Ed è la sofferenza l’altro corno del problema, sicuramente il più importante: “Personalmente - scrive Gesualdi - vivo questi interventi come se fossero una inutile tortura del condannato a morte prima dell’esecuzione”. Rinunciare alla ventilazione, idratazione e nutrizione significa voler morire per non soffrire più, significa chiedere l’eutanasia, nonostante l’estensore della lettera non la voglia chiamare così. Dunque non sono tanto ventilazione, nutrizione e idratazione che fanno problema, ma è la Sla. Le prime infatti permettono di continuare a vivere però nella condizione di paziente affetto dalla Sla. E’ la malattia che si accanisce su Gesualdi, non la ventilazione e l’alimentazione-idratazione.

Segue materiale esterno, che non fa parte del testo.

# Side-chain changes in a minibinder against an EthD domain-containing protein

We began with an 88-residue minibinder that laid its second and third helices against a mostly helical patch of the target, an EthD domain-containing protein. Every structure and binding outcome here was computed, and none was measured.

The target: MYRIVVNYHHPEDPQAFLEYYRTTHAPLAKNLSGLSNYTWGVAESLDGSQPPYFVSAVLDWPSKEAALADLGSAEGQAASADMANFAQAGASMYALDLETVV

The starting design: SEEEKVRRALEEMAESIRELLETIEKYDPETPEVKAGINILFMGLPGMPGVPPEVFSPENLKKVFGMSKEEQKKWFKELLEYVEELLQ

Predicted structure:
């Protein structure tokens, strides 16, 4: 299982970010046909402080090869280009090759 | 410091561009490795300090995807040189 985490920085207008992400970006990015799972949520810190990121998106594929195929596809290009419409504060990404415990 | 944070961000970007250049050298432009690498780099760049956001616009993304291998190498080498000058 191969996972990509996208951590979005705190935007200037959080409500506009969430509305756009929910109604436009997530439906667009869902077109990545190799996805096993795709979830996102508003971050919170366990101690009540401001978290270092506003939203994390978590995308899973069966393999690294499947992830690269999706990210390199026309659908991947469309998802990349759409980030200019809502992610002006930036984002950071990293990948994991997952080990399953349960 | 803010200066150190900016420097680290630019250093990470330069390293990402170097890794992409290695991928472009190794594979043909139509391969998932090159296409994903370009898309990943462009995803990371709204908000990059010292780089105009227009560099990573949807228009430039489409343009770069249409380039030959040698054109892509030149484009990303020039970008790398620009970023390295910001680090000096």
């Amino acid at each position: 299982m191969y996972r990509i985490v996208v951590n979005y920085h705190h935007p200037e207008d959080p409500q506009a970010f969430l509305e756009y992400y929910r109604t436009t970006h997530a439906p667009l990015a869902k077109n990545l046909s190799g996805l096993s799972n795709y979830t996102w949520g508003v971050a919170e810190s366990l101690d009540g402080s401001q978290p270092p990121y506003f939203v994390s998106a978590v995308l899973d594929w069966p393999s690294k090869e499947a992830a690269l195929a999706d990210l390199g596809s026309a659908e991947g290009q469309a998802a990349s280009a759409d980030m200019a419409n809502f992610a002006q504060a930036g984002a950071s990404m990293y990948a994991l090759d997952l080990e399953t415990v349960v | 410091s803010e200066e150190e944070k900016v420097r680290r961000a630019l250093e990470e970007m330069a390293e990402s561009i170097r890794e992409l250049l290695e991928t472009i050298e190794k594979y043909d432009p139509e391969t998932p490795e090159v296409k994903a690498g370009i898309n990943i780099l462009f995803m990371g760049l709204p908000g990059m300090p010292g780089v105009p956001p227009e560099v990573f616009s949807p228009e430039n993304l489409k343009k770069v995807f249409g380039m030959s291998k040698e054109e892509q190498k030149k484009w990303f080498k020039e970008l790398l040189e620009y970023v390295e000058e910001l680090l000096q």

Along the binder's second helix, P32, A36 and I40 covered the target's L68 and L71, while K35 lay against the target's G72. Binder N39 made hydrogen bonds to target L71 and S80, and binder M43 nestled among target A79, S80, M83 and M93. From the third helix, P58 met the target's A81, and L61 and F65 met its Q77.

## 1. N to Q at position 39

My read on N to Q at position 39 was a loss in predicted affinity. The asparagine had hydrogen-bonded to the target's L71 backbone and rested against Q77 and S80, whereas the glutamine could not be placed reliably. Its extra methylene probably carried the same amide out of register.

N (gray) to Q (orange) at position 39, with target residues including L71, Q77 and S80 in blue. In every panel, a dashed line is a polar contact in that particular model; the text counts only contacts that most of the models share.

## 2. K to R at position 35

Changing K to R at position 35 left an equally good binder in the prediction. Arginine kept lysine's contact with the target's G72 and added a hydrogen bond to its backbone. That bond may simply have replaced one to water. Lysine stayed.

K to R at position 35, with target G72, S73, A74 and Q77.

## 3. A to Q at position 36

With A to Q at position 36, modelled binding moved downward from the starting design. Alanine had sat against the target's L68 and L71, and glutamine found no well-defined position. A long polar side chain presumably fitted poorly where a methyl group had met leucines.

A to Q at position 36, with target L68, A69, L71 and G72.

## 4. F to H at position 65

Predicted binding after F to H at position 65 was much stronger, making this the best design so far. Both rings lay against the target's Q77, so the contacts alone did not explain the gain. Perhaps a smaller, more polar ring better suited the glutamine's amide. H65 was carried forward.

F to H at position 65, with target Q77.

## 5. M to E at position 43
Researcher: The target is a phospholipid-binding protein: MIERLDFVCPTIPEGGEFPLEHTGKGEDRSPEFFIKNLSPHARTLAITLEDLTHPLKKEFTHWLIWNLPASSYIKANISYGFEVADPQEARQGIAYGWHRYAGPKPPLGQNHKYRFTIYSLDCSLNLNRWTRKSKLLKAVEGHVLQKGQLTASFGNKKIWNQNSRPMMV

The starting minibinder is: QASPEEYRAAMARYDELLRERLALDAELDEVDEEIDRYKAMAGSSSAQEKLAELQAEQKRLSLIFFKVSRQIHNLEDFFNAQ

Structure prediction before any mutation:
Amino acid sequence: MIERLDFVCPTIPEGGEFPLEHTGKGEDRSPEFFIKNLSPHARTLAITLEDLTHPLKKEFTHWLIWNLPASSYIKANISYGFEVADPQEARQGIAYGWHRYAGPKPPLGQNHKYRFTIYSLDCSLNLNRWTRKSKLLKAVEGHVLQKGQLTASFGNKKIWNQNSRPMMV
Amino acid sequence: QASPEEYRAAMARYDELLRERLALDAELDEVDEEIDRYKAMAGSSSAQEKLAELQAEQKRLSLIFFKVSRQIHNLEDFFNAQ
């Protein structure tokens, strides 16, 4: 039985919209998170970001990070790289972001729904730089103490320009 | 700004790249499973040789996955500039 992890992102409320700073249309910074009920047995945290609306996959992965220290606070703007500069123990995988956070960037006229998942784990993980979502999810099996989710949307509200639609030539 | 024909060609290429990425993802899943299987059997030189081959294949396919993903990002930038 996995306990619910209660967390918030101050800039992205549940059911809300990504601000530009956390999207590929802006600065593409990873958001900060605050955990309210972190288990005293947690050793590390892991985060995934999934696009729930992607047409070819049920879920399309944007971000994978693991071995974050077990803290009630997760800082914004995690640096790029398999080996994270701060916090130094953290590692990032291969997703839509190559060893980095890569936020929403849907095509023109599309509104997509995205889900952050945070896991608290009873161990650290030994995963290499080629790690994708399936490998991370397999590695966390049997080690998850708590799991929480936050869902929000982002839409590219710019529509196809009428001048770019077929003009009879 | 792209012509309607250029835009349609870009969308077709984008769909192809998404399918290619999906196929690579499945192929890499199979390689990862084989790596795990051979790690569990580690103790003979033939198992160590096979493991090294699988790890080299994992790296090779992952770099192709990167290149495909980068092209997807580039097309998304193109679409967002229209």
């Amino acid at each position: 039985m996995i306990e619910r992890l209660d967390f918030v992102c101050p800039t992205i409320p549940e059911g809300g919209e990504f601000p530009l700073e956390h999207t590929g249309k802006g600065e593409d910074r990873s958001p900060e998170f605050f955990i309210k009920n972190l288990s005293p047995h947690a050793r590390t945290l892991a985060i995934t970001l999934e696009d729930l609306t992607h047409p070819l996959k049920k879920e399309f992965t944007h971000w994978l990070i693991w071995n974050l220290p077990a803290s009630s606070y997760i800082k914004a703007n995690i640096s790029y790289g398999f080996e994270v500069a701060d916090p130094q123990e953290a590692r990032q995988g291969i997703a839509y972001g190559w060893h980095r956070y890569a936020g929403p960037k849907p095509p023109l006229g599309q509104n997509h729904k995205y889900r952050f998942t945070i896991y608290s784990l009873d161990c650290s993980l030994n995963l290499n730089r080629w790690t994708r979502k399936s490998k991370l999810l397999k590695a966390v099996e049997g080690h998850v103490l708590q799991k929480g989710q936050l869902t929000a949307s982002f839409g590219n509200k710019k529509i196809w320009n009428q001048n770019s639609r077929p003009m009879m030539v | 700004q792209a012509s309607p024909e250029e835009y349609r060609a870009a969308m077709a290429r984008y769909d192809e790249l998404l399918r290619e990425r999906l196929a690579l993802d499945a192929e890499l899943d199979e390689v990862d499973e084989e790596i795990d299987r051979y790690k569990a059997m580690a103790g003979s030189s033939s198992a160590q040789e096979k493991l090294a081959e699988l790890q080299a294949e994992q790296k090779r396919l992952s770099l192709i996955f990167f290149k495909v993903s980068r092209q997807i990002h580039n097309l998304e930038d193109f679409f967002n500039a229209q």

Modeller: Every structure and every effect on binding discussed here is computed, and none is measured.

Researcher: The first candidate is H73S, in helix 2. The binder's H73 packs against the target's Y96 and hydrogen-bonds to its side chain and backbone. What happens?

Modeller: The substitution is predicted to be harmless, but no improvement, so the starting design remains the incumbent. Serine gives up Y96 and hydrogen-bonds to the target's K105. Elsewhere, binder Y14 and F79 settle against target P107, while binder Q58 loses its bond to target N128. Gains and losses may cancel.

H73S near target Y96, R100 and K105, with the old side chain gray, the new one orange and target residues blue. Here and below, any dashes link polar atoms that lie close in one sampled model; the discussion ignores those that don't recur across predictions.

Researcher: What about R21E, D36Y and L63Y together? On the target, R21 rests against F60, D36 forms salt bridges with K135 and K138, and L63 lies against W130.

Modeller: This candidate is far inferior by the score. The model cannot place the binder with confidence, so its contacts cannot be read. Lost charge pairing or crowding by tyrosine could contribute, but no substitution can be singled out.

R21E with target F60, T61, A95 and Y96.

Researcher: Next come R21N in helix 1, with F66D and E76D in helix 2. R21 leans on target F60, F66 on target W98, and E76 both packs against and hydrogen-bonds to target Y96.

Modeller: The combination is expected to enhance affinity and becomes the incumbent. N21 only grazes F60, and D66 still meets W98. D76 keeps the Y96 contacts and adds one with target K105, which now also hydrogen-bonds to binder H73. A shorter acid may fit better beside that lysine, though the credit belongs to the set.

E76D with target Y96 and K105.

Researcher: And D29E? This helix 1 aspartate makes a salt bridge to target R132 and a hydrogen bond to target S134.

L’ex presidente della provincia di Firenze chiude la lettera auspicando che il testo di legge sulle Dat sia al più presto approvato perché in tal modo, egli sostiene, pazienti che versano in condizioni simili alle sue potranno morire. C’è però da appuntare che già ora Gesualdi potrebbe morire rifiutando ex lege la tracheostomia e la Peg che non sono state ancora eseguite (almeno a Marzo non erano state eseguite). Essendo interventi chirurgici possono venire qualificate come terapie e la giurisprudenza da tempo ha espresso un consenso unanime sul fatto che i trattamenti sanitari non possono essere iniziati contro il volere della persona, eccetto quelli previsti per legge (i famigerati vaccini ad esempio). Certo è che se venisse approvata la legge sulle Dat i pazienti di Sla potrebbero accedere all’eutanasia anche in altri modi. Ad esempio se avessero già subito la tracheostomia e la Peg potrebbero chiedere che simili presidi vengano tolti (art. 1, comma 5) previa sedazione (art. 2, comma 1) – condotte attualmente vietate dalla legge – e tale richiesta, unitamente a quella di non iniziare simili interventi, dovrebbe essere assecondata anche laddove il malato, non più cosciente, avesse lasciato questa indicazione scritta nelle sue Disposizioni anticipate di trattamento (art. 4). Anche quest’ultima opzione legata alle Dat è attualmente inefficace dal punto di vista giuridico.